Photo caption: Technology has made online art education not only a reality, but sometimes better than in-person instruction. Image by Mudassar Iqbal from Pixabay.
Art education has taken a heroic leap in recent years. It has joined the online art school revolution, and it’s changing art students’ lives. It’s all thanks to advances in tech, which makes online painting and drawing classes available to art students worldwide.
But many would-be art students rightfully ask if the education they’re getting through an online art school offers the same levels of excellence that in-person art instruction does.
We would argue that the answer to this question is a resounding “yes!” And there are lots of reasons why this is the case.
If you’re an art student trying to choose between a brick-and-mortar art school and an online art school, here are three reasons why tech has made online art classes better than in-person ones (in many cases).
Many exceptional art schools exist in the world. Not all of them are within easy reach of exceptional art students. Online art schools allow students with a fearless vision to get training in the arts, including teaching them how to become professional artists.
Our own Mastery Program, which provides professional-level training for artists, reaches students worldwide. While many of our students do reside right here in the US, just as many live abroad in places like the UK, Australia and India.
For these and many other would-be art students, distance normally represents a HUGE barrier to getting an art education. Even those who possess a great deal of willpower and dedication can be sidelined by the access factor, or more specifically, the lack thereof.
However, anyone with a camera and a web connection can gain access to the best art schools in the world, without ever leaving their homes. In this way, art students around the world gain access to world-class art education, because educational technology has given them access to these online art classes and certificate programs.
According to Inside Higher Ed, fine arts education poses some challenges that other subjects do not when it comes to moving classes online. Student progress in courses, like math or science, can be tracked with multiple-choice tests. General online education works well with this kind of format.
However, art education requires instructors to grade and critique highly individualized work. For online painting and drawing students, this means the instructor must not only look at factors, like line, form and composition, but also at finer details, too, like pencil or brush strokes.
Nowadays, many educational technology platforms allow students to transcend these difficulties by allowing them to upload uncompressed files. This in turn preserves the integrity of the original work.

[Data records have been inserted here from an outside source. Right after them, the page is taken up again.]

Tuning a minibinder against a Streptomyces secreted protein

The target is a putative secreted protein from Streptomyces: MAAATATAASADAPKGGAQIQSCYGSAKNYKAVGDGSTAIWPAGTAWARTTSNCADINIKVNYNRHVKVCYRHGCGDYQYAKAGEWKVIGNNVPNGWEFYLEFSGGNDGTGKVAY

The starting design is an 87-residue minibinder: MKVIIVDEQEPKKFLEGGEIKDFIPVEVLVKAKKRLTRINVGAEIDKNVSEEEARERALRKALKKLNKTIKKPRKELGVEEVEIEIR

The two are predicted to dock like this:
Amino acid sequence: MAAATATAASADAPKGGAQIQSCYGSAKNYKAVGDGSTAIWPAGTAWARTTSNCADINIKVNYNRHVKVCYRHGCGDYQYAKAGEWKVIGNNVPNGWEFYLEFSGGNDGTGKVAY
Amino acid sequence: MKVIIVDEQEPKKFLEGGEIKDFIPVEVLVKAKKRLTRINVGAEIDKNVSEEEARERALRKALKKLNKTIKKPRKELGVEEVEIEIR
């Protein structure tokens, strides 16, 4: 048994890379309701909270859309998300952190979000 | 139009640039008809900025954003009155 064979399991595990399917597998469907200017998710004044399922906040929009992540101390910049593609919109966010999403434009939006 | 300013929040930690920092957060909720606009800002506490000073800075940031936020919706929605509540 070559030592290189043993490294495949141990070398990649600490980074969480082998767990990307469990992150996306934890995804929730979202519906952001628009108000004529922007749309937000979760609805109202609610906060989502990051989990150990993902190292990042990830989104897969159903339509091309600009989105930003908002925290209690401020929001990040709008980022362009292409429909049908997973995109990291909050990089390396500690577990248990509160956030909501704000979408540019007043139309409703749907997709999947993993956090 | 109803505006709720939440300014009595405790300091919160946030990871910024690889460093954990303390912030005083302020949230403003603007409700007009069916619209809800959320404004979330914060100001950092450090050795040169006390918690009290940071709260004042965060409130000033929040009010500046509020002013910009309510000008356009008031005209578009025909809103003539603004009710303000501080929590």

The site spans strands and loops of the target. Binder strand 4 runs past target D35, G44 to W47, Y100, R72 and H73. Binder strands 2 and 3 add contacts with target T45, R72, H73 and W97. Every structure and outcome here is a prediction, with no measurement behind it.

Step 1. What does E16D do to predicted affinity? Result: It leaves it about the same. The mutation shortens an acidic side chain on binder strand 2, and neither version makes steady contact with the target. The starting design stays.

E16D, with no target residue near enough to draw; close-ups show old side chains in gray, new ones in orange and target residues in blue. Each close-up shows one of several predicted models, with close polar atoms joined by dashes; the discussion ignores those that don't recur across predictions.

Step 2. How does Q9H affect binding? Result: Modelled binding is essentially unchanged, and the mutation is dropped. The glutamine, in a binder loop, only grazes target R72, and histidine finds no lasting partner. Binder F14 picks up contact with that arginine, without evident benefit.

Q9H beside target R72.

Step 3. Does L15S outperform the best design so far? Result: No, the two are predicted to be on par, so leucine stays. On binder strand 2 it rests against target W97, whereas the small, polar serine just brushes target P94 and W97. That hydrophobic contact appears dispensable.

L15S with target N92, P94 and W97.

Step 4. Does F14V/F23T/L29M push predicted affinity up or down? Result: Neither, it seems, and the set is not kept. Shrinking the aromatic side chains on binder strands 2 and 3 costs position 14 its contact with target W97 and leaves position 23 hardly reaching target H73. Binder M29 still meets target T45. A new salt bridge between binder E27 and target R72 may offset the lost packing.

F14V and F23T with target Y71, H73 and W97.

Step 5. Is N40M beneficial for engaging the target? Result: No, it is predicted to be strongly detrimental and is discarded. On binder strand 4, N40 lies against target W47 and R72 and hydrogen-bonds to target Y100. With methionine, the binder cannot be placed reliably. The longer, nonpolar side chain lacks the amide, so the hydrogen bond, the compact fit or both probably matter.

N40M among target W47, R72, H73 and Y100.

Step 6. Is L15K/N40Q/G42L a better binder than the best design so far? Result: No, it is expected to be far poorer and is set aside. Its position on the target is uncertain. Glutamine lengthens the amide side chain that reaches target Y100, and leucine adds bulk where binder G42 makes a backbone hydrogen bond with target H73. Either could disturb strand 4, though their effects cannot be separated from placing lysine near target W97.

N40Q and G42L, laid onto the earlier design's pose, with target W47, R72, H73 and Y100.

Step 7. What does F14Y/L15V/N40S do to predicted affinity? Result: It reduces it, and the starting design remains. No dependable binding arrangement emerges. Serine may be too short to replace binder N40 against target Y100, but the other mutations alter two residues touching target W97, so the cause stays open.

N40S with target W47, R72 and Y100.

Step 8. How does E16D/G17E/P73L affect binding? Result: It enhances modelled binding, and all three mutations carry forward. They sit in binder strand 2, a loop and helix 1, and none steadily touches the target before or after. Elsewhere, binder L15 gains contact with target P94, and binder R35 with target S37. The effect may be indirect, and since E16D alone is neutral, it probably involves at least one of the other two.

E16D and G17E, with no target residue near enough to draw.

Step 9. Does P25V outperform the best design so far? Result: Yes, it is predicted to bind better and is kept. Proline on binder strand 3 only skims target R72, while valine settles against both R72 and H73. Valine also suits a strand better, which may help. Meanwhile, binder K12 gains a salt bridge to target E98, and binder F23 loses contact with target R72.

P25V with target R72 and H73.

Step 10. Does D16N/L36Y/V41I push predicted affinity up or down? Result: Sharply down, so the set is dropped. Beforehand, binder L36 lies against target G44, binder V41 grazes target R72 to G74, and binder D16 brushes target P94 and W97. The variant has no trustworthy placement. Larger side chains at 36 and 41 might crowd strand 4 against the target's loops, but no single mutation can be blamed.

For many students, this beats having to carry finished art pieces to a classroom so that their professors can critique and grade them. Tech has provided students with some exceptional tools to help them share their work and in turn, allows them to make their art dreams come true.
We’ve spoken a lot about arts integration and STEM-to-STEAM initiatives here on our blog. While we teach traditional painting and drawing methods, as well as mixed media courses here at the Milan Art Institute, a big component of our Mastery Program is the creation of painting sources. That is to say, we teach students how to develop ideas for paintings, using technologies, like Adobe Photoshop or Pixelmater.

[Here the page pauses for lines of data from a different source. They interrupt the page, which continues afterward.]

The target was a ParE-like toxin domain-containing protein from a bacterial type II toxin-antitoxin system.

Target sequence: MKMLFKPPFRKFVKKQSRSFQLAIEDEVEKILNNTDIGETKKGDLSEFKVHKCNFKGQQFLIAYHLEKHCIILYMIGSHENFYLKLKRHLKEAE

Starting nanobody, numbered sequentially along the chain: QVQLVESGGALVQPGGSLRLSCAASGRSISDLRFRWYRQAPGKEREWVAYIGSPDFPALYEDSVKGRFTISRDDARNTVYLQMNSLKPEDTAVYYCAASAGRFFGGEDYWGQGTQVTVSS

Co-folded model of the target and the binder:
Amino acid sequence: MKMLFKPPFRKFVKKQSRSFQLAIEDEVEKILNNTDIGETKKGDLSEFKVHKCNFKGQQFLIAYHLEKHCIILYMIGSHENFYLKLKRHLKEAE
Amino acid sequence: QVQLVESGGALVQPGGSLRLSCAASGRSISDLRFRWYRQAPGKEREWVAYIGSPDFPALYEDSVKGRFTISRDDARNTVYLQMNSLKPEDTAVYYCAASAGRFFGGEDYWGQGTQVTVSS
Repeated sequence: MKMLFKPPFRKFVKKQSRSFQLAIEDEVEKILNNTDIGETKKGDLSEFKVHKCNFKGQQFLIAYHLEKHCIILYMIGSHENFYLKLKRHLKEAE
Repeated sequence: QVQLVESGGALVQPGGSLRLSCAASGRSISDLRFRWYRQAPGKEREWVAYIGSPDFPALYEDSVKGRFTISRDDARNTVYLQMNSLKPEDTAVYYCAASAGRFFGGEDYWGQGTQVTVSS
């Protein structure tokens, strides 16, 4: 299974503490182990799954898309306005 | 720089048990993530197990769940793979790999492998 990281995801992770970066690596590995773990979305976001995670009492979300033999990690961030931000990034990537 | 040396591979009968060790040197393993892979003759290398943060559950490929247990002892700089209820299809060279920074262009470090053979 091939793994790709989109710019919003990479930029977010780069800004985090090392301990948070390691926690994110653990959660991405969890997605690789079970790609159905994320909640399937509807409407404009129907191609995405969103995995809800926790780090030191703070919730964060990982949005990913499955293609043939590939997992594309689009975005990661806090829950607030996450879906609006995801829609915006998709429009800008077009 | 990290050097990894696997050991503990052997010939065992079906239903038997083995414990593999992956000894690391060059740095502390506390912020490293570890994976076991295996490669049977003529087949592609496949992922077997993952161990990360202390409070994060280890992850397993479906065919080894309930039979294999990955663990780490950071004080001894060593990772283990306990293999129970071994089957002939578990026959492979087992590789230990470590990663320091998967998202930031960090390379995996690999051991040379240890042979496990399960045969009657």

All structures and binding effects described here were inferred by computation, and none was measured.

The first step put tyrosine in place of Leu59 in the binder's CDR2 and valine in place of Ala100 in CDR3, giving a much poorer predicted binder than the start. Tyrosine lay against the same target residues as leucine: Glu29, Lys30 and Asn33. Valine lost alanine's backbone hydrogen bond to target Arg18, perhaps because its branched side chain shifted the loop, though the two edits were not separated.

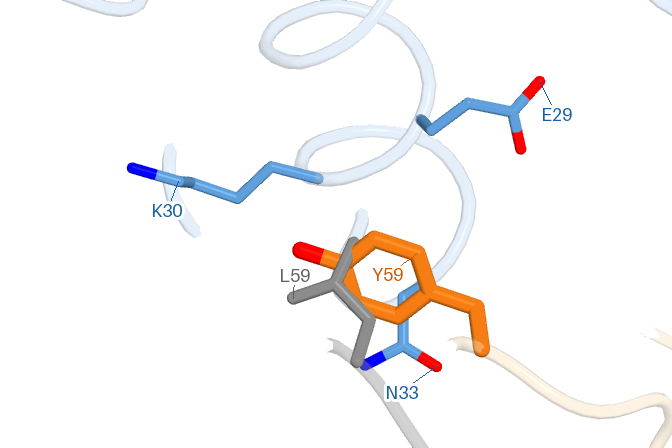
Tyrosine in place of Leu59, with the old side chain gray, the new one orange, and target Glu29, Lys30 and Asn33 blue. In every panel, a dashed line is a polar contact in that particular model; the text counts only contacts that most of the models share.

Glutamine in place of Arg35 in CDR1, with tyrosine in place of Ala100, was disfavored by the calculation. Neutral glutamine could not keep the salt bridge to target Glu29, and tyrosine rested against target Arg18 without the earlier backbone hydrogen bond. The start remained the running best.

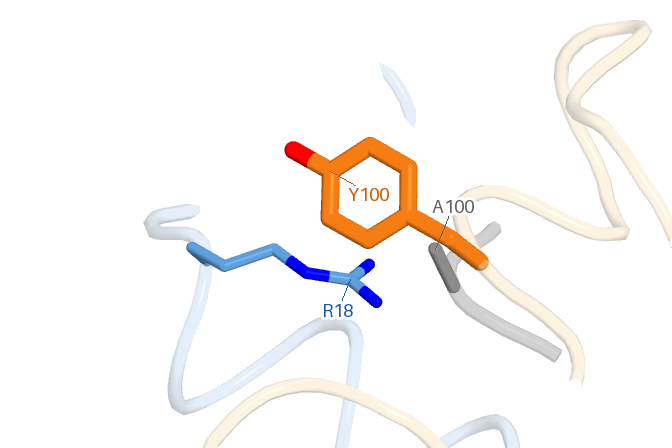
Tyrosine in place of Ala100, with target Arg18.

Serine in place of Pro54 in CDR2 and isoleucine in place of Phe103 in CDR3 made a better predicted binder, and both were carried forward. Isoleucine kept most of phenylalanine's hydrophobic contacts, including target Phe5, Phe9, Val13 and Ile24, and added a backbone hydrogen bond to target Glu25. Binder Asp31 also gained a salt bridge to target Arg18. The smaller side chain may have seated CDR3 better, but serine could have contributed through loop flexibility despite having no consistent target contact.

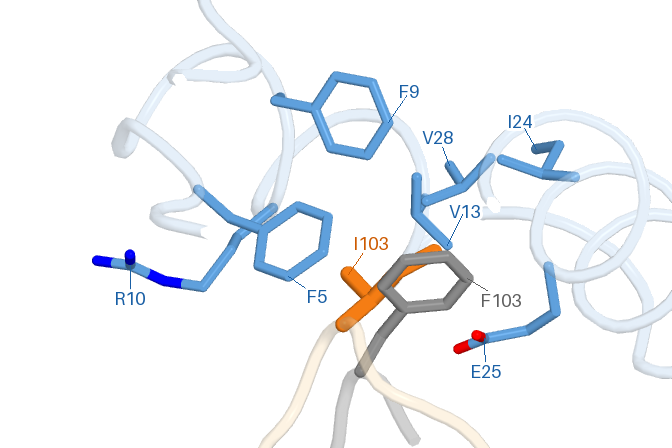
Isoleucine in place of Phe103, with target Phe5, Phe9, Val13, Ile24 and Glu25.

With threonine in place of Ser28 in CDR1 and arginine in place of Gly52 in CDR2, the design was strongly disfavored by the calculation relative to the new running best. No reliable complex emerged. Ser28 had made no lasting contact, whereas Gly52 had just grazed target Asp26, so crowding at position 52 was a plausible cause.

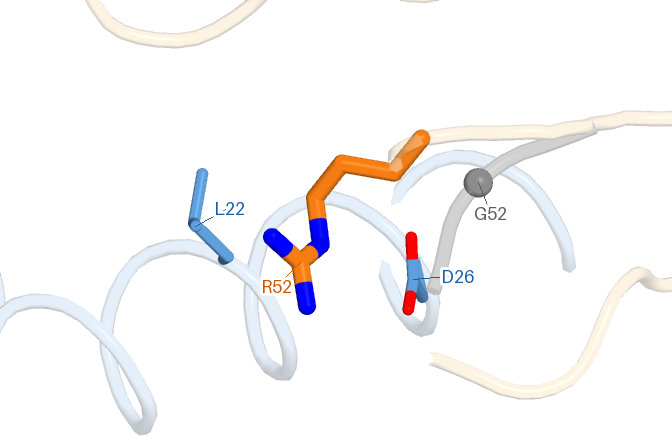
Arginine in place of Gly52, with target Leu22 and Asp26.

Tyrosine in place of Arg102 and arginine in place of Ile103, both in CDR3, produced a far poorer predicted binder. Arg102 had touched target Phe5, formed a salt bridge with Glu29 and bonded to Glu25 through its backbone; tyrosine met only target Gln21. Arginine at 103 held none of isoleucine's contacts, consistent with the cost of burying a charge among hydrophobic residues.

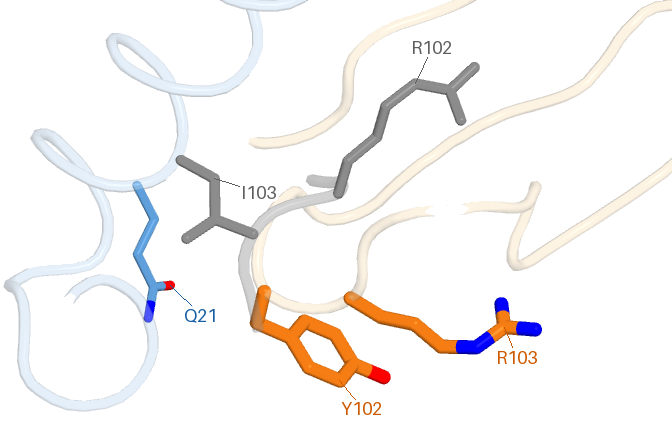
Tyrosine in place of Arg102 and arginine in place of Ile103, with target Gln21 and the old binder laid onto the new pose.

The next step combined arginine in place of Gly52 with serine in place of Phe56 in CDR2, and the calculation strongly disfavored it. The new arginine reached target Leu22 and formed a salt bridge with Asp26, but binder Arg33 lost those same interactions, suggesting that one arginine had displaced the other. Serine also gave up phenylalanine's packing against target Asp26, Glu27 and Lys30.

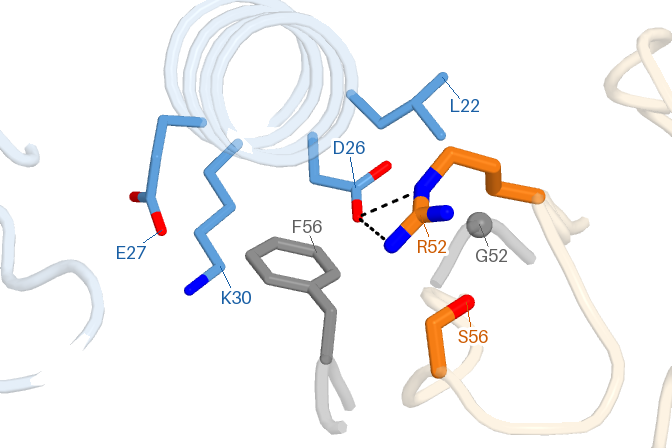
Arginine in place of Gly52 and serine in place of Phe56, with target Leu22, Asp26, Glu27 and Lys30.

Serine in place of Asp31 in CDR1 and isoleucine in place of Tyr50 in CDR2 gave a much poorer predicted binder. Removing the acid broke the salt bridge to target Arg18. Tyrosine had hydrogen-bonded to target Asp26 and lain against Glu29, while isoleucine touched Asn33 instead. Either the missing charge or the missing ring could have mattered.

We also require them to build a website in order to graduate from the program. While they aren’t required to code to do this - though they can if they want to - they are required to build an online portfolio of their artworks on this website using web-building softwares.

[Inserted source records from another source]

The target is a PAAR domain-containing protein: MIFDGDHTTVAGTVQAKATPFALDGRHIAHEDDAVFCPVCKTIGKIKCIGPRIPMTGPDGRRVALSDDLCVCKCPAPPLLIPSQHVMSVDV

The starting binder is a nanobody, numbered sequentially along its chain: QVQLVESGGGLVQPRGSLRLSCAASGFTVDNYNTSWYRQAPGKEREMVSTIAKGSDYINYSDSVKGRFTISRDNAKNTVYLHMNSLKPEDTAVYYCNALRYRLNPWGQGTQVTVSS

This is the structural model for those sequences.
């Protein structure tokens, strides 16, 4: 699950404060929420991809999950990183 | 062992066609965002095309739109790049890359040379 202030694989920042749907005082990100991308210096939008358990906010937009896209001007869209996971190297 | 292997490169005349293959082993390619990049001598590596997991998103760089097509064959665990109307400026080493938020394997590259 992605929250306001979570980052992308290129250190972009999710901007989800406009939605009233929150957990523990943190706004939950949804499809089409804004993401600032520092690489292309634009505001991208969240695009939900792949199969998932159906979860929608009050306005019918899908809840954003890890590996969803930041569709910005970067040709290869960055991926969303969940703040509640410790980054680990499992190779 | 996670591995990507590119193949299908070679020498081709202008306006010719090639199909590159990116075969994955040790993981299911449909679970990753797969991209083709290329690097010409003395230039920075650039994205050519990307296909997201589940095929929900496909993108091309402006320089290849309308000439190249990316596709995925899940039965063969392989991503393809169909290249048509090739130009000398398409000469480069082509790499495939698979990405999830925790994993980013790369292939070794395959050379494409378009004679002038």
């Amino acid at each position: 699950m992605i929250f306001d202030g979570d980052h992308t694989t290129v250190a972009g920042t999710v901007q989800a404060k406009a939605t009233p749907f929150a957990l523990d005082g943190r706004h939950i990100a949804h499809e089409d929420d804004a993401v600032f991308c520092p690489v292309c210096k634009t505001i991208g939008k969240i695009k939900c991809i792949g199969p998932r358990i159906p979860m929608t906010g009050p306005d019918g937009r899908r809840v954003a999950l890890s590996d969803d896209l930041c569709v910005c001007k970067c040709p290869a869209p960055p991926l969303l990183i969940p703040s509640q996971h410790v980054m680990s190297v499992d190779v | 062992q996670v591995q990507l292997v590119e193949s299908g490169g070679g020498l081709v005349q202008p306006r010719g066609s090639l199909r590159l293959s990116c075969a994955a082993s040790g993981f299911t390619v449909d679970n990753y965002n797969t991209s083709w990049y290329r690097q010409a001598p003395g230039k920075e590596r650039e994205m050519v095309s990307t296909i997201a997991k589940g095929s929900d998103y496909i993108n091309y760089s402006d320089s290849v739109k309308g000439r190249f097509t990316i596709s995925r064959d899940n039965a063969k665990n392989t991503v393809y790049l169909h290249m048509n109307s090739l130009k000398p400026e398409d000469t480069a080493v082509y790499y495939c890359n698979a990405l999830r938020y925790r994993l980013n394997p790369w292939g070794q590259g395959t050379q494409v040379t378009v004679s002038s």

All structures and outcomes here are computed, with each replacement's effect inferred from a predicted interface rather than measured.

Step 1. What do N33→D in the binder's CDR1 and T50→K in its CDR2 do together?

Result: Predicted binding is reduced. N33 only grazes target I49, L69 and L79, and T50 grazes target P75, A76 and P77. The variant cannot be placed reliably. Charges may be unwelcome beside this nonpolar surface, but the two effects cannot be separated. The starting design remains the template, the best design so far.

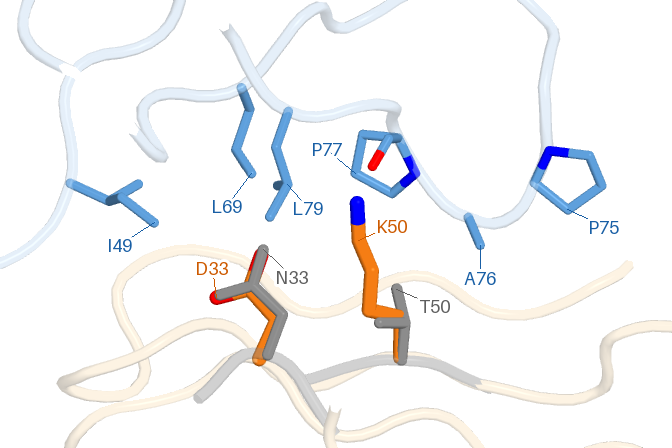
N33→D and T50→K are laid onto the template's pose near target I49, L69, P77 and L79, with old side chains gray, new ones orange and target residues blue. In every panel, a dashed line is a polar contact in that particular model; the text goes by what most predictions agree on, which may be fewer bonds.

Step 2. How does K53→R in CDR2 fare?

This immerses them into the “T” part of STEM. That is, they are required to learn something about tech in order to graduate this certificate program.
Our Art Club and other courses, as well as some of the articles on our blog, teach students about traditional art materials and methods. This gives them a foundation in the sciences.
And in general, the students in our online art courses have to use technology in order to get access to their classes at all. All of these elements of online education help students bridge the digital divide and teach them how to survive in the career world of the 21st century. Even as traditionally-based artists, they must have tech skills, and online art classes help them develop those skills.